The Art of the Deal: Bribing Kids

Metro Parent's editor-in-chief discusses this month's feature story and makes a case for bribing kids.

OK. Listen up, kiddo. I’ve got to get through this editor’s letter, and I need you to help me. So be quiet, don’t interrupt me, no running around or screaming and no harassing the dog. OK? You can watch YouTube on the iPad or read or play. But you need to entertain yourself and not interrupt me for the next 30 minutes or so. If you do, we’ll go get an ice cream when I’m done. Deal? OK, great!

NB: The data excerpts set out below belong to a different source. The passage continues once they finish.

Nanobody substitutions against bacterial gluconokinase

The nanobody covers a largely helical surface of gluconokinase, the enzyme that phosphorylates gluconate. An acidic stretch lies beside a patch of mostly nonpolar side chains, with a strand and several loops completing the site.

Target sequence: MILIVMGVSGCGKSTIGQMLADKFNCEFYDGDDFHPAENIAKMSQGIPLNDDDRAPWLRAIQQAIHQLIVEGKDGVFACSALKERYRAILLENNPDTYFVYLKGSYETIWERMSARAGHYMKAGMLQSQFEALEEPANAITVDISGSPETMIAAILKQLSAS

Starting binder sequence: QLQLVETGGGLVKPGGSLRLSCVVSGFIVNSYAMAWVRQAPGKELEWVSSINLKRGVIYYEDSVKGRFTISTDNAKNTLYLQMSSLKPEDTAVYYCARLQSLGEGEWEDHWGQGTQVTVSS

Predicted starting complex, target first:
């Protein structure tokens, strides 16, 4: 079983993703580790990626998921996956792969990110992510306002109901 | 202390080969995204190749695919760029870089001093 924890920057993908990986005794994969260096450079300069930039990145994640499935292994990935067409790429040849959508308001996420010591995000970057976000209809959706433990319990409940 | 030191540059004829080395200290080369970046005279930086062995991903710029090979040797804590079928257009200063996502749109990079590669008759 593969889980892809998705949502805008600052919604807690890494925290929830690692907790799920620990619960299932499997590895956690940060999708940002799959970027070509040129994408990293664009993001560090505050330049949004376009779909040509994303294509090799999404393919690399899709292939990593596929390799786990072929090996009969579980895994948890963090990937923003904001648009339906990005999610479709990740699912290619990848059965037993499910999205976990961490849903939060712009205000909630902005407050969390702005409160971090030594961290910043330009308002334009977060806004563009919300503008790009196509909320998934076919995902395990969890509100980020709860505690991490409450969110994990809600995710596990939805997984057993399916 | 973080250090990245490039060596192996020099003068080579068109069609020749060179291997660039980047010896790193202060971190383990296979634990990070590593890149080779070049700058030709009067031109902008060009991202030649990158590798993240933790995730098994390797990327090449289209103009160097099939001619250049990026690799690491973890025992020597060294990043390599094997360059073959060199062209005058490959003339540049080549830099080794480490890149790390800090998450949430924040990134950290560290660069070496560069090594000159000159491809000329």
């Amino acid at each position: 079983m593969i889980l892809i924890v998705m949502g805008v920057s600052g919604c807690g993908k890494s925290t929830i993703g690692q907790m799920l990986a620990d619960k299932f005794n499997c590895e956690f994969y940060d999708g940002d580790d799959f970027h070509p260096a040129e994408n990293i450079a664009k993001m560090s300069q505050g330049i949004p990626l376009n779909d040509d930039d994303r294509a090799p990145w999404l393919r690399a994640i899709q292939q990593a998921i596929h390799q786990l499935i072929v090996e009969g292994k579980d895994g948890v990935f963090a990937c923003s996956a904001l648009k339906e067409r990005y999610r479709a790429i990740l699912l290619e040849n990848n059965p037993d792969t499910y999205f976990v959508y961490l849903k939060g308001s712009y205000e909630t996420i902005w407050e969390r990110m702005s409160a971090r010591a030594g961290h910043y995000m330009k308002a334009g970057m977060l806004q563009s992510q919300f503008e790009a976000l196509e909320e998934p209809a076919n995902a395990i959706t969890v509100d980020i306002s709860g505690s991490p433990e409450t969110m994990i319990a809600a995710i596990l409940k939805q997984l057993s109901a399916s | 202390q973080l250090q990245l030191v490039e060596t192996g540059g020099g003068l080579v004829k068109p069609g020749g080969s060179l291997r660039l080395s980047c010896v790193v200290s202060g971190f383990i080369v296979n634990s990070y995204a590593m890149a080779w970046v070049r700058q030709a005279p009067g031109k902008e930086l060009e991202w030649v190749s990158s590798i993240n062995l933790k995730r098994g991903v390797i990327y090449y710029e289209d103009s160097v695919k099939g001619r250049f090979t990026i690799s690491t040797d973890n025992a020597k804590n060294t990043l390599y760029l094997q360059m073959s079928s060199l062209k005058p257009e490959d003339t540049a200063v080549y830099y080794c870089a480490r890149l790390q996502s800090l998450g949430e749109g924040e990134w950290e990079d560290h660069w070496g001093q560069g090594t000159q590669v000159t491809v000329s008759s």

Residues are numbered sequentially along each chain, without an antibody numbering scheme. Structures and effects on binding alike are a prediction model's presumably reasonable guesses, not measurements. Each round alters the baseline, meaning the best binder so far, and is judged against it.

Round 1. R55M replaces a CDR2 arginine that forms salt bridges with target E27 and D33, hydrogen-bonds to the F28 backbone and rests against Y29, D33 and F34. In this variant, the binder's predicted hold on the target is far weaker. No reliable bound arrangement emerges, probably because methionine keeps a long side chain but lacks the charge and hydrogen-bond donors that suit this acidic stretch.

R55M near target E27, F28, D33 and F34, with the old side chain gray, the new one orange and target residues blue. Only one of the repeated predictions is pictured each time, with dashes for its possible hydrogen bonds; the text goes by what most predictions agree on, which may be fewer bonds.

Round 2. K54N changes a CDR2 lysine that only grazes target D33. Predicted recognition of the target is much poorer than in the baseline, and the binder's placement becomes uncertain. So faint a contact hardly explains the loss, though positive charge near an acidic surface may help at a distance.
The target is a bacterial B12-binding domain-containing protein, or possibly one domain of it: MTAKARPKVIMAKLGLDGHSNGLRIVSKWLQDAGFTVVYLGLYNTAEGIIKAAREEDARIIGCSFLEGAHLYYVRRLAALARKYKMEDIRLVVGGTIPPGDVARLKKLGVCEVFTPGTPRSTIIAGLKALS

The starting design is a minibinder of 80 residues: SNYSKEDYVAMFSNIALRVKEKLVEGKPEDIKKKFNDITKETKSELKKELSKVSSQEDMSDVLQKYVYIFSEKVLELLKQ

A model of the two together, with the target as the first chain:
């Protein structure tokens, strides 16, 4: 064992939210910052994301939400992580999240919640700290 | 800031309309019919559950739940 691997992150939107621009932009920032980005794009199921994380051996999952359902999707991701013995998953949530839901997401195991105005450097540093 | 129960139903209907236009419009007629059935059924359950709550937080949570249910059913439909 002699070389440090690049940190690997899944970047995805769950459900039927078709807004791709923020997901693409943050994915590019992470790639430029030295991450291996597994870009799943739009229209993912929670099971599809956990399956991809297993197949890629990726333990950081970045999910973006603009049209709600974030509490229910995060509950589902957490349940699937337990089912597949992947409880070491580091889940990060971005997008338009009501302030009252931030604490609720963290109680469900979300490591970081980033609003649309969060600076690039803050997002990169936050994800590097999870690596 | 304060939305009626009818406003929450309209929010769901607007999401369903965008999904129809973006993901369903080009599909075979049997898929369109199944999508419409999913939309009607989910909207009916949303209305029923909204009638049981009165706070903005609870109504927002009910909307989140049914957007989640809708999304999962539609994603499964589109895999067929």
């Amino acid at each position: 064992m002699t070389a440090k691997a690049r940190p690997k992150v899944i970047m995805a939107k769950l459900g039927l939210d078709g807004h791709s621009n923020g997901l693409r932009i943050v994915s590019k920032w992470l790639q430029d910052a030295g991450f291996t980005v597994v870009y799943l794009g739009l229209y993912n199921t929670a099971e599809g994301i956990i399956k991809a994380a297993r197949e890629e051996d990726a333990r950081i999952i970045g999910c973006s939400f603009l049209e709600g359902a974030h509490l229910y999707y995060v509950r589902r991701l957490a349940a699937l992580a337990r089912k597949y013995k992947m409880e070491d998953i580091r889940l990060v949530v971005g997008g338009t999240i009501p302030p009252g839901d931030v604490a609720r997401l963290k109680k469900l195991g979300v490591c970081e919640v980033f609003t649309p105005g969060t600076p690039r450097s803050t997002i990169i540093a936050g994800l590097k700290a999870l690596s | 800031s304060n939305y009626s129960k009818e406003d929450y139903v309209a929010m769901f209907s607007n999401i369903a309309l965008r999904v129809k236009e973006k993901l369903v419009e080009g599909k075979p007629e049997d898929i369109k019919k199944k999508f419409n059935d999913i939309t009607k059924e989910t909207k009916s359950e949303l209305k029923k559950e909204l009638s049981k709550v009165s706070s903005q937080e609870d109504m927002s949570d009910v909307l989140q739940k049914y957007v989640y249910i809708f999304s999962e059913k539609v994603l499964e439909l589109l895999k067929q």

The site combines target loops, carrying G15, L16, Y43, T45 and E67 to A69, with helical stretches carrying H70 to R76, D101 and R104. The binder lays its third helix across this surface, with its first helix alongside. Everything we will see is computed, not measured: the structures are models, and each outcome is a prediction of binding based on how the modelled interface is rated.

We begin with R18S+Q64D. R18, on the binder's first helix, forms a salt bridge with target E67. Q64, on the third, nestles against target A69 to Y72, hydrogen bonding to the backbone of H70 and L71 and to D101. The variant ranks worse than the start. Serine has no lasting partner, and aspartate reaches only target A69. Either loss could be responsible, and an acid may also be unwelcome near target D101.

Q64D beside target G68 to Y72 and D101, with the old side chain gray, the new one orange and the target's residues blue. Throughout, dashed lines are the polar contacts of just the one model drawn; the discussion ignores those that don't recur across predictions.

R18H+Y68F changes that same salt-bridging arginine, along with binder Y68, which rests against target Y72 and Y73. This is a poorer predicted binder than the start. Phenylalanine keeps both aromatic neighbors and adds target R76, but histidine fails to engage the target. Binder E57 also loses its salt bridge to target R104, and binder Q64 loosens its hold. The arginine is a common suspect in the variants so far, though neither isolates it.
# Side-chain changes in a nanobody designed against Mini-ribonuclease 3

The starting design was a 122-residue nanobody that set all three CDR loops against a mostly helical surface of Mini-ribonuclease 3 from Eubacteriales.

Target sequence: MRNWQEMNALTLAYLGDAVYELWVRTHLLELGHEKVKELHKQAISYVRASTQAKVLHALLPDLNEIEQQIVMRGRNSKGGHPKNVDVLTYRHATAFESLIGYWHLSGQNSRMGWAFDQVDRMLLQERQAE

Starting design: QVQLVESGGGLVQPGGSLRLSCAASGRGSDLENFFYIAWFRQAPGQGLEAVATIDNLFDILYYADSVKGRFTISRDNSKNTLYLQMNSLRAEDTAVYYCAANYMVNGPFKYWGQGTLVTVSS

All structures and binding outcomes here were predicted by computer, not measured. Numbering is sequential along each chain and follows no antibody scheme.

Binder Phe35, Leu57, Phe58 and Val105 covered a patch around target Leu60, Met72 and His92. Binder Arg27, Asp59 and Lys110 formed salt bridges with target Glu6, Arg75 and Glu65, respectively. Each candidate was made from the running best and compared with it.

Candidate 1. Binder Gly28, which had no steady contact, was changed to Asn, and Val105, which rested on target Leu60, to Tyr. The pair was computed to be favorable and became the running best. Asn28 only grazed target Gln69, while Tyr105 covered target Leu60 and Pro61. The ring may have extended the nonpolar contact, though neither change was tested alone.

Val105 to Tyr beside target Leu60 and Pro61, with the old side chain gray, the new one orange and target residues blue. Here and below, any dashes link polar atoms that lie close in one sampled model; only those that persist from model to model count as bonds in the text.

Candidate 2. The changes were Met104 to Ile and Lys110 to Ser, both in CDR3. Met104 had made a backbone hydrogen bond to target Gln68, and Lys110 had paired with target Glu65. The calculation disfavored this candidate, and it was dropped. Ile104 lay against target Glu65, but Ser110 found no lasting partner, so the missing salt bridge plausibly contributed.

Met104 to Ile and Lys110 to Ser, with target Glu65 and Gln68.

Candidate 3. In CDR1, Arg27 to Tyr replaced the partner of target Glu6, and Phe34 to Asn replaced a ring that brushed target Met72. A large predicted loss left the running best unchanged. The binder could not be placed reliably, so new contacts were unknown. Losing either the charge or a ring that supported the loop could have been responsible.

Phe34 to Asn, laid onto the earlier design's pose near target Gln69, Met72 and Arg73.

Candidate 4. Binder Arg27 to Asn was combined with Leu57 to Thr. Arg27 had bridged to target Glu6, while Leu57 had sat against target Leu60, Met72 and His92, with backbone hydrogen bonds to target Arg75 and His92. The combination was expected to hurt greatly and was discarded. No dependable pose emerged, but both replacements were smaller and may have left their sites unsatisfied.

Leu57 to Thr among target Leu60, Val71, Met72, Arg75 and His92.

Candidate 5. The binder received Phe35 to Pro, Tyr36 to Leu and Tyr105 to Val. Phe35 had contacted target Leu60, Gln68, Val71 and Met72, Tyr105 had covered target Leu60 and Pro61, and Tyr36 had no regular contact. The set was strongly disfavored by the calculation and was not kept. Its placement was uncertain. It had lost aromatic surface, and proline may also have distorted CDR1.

Spring is here – finally. And while that means that we can start to open our windows and let in some light, it also means that it’s the perfect time to make some changes. For parents …

Hey, kiddo. Stop running around and stop teasing Max with a toy he can’t have, OK? Sit down, be quiet and read or play for a bit. OK? Remember our deal, right? Ice cream. Thank youuuuu.

… it’s a good time to reflect on your parenting practices. What’s working? What’s not?

Stop screaming! C’mon now. We had a deal. Settle down. It’s just for 30 minutes. Go play with some toys or watch other kids play with toys on YouTube. Whatever. Ice cream, right?

One area that many parents struggle with is how to properly incentivize their kids. What’s the difference between a reward and a …

I said no interruptions, remember? OK, OK – what is it? Yes, we can get custard instead. Just give me 30 minutes to get this done. Remember our deal? Thank youuuuu.

… bribe? And what good does either do if you don’t honor the deal you struck with your child? Or your child …

Kiddo!!! Seriously? I’ve asked you to keep it down. Please, turn down the music. Put your headphones on! You want custard, right? OK then.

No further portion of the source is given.